## Records for this exercise
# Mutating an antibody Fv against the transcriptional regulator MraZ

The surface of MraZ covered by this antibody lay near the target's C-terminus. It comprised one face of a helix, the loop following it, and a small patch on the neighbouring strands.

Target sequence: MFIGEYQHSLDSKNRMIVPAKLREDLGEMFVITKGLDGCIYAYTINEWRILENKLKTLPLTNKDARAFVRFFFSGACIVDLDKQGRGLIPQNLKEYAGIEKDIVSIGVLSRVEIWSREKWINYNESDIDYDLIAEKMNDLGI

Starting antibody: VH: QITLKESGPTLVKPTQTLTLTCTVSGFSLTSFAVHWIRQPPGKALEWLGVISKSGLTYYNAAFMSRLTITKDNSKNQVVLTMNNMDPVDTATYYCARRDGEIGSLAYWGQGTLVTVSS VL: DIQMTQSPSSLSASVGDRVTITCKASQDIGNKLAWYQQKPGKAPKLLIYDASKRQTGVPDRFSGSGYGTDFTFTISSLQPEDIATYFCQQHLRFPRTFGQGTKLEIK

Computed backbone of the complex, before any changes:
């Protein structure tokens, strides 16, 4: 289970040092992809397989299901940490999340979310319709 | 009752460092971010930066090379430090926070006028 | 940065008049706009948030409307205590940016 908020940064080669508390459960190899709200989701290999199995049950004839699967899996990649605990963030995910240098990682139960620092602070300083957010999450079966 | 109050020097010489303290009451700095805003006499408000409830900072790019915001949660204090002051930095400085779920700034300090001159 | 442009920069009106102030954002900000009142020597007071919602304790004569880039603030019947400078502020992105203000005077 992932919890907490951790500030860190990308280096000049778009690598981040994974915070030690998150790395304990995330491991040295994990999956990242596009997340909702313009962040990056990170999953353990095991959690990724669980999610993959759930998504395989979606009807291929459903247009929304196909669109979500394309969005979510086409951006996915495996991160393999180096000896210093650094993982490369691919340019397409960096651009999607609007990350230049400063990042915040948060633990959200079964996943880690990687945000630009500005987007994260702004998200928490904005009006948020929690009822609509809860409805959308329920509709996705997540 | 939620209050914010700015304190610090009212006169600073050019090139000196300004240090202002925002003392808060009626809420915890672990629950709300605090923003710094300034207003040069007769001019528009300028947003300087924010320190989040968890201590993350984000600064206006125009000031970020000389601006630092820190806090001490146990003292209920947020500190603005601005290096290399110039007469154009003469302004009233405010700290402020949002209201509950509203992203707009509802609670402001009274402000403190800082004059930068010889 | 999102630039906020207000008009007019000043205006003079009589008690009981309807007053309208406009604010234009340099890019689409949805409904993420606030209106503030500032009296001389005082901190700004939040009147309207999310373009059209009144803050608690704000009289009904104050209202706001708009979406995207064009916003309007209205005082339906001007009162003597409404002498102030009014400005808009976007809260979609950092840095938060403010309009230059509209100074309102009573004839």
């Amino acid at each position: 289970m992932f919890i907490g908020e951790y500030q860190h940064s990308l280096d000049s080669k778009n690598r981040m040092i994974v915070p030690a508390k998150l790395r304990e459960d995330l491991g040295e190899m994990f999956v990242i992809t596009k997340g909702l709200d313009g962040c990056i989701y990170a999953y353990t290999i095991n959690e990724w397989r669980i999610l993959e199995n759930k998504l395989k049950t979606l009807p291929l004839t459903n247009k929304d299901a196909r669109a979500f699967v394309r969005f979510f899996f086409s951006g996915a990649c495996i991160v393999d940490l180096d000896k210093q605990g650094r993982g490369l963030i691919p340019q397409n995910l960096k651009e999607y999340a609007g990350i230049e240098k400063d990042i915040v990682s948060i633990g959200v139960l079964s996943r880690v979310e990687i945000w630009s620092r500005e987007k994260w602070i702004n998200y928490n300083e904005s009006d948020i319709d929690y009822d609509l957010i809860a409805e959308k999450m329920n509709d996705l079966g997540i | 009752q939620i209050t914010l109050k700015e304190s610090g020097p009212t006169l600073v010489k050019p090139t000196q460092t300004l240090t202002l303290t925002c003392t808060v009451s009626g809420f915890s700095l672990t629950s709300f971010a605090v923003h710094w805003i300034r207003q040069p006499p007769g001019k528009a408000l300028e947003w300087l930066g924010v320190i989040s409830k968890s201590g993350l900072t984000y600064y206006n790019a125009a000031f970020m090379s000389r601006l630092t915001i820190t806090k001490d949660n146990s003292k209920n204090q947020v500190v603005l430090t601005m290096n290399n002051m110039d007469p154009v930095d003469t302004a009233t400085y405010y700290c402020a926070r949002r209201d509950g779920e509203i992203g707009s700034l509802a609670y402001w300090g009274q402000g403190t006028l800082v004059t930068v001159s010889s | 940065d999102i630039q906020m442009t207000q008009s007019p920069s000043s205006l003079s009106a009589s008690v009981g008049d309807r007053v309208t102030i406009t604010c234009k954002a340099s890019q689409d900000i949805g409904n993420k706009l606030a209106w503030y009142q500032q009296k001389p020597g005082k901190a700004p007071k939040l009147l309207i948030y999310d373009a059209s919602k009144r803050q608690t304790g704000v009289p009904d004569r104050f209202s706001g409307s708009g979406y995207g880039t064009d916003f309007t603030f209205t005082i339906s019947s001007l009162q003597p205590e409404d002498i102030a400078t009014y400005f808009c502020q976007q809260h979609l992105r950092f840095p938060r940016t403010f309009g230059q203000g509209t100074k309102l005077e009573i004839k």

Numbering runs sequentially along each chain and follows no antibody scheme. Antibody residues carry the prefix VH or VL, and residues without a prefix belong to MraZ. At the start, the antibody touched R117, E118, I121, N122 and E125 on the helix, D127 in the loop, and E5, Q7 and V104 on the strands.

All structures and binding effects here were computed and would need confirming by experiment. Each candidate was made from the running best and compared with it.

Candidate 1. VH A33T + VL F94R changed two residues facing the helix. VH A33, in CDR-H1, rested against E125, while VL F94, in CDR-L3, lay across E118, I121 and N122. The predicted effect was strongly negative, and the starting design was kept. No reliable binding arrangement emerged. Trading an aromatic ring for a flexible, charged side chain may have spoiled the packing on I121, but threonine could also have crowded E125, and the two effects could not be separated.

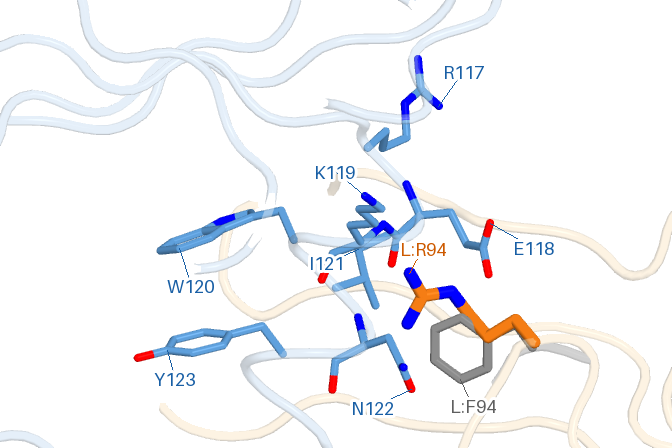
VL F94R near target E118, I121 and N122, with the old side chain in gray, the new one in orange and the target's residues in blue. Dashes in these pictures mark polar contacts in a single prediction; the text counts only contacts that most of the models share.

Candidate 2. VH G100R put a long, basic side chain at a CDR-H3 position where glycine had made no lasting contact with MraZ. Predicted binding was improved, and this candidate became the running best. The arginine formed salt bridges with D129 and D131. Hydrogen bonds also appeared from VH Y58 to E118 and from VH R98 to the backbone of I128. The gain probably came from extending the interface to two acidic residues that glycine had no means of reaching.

## Exercise goal
Count each line of the listing above that holds the string "backbone", and state that count without anything added.

## Exercise output
2